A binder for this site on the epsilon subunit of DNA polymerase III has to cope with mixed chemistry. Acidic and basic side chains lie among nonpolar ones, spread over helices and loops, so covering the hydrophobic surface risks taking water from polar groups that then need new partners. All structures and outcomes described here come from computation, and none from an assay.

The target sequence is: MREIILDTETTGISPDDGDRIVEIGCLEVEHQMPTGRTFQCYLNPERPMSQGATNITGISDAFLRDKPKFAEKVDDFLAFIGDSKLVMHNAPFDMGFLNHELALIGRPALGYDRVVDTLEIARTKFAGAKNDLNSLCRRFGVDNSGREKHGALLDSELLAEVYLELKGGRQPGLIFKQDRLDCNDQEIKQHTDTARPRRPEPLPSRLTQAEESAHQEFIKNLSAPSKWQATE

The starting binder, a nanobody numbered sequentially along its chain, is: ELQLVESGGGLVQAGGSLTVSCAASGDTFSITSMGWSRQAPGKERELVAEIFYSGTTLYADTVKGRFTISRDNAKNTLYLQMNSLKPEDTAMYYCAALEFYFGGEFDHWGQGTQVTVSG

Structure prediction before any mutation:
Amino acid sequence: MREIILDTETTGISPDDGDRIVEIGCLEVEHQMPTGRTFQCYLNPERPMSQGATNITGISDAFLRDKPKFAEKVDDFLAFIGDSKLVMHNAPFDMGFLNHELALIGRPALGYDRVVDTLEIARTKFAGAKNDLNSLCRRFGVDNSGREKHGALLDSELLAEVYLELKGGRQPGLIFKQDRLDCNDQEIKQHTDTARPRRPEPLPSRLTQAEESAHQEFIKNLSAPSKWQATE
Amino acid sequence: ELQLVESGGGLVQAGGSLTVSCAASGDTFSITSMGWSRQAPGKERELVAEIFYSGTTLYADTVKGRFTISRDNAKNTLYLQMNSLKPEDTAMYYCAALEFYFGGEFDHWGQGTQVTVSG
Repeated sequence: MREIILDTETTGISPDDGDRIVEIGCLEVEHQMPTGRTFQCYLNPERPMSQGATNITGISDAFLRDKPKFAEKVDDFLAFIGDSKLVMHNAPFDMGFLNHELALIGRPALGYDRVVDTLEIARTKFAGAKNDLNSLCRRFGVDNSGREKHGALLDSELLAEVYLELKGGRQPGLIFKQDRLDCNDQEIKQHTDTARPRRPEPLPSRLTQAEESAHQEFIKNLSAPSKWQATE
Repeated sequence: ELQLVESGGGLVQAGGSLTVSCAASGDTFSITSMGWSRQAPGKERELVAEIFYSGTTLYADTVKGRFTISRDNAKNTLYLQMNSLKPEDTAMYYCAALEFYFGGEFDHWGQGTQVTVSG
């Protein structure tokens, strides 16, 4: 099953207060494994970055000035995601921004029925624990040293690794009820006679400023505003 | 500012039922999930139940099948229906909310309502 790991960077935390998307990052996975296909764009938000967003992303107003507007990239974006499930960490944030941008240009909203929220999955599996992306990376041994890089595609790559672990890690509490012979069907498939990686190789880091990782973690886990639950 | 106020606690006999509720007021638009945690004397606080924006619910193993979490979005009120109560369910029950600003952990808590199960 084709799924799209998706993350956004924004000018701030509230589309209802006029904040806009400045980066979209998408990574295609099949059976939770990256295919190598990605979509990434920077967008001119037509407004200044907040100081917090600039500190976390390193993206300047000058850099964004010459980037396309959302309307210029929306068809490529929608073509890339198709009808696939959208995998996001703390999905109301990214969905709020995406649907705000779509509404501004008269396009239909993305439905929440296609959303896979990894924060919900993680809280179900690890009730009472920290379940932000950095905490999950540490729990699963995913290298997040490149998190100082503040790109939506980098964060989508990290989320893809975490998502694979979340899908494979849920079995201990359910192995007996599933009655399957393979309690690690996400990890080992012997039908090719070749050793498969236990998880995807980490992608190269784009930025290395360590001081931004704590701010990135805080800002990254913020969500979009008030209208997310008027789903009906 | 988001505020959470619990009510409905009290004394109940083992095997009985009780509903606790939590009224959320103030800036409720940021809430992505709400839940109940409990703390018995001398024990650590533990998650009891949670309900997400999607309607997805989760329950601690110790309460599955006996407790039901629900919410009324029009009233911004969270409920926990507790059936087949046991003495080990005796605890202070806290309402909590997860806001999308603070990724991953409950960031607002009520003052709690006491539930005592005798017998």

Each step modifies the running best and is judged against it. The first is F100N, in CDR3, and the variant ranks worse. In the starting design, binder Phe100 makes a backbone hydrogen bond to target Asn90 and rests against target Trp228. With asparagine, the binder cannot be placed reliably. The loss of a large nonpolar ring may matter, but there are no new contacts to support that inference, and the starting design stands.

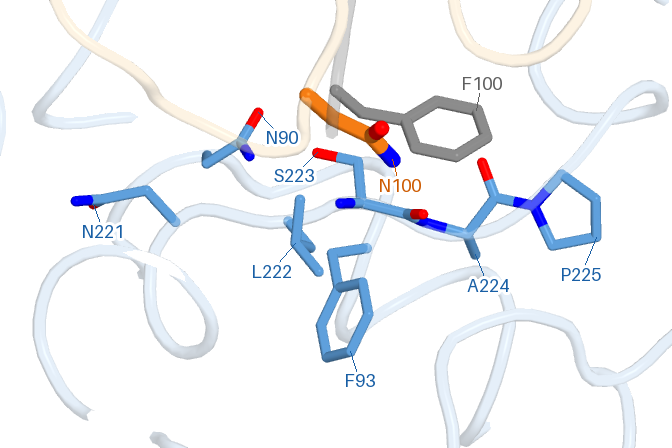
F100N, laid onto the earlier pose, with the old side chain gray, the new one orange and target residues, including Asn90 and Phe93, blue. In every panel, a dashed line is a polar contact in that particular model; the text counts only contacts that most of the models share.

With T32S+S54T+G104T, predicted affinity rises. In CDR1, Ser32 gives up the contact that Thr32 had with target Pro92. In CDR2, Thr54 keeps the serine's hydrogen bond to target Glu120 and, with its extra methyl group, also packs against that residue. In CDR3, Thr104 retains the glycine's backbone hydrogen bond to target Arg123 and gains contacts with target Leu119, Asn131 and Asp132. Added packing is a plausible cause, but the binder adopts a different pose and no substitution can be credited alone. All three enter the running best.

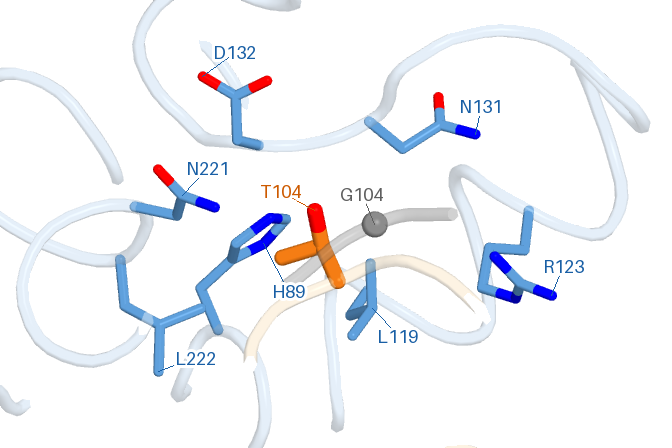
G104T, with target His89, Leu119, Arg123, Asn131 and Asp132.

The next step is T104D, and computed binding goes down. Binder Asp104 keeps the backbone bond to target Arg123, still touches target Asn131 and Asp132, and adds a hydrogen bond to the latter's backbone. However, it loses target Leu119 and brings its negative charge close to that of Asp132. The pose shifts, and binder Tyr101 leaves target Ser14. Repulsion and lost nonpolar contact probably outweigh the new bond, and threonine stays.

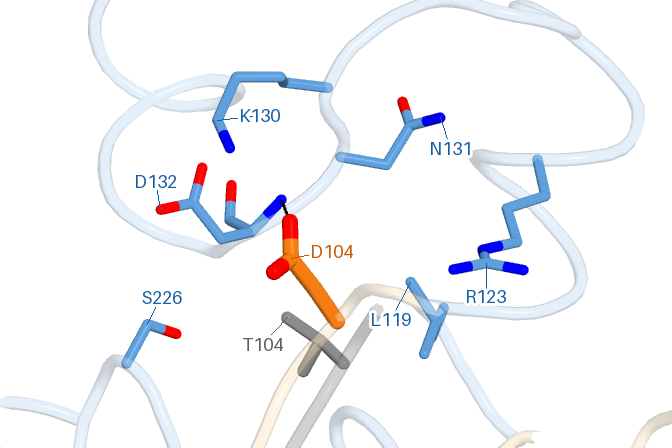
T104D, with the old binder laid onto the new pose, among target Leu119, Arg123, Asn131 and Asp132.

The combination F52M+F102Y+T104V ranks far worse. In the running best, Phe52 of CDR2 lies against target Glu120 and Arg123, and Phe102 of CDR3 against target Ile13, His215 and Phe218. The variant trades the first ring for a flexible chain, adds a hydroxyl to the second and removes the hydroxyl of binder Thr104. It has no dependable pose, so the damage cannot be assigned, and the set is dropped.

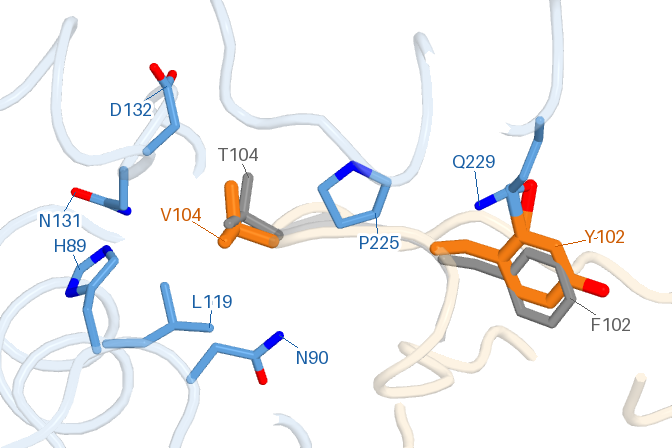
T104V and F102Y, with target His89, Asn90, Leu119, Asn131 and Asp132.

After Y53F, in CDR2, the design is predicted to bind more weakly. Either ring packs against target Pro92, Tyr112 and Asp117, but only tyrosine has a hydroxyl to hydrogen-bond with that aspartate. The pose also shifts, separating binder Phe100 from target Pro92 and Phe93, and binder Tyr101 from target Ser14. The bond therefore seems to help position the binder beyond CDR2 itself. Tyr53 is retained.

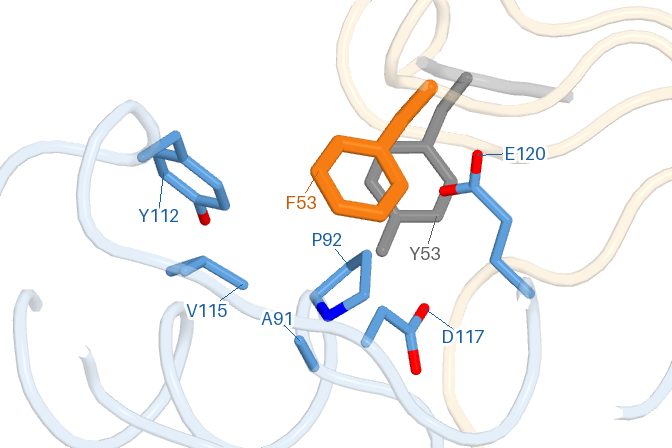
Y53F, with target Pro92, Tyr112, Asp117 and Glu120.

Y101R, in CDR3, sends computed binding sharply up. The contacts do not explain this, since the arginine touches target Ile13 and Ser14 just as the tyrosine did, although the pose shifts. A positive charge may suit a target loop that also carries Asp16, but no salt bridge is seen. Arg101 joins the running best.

- **Task brief**: Although the records above contain pictures, the copy should not; retype exactly the lines from the one containing "The combination F52M+F102Y+T104V" through the one containing "T104V and F102Y, with".

- **Response to the exercise**:
The combination F52M+F102Y+T104V ranks far worse. In the running best, Phe52 of CDR2 lies against target Glu120 and Arg123, and Phe102 of CDR3 against target Ile13, His215 and Phe218. The variant trades the first ring for a flexible chain, adds a hydroxyl to the second and removes the hydroxyl of binder Thr104. It has no dependable pose, so the damage cannot be assigned, and the set is dropped.

T104V and F102Y, with target His89, Asn90, Leu119, Asn131 and Asp132.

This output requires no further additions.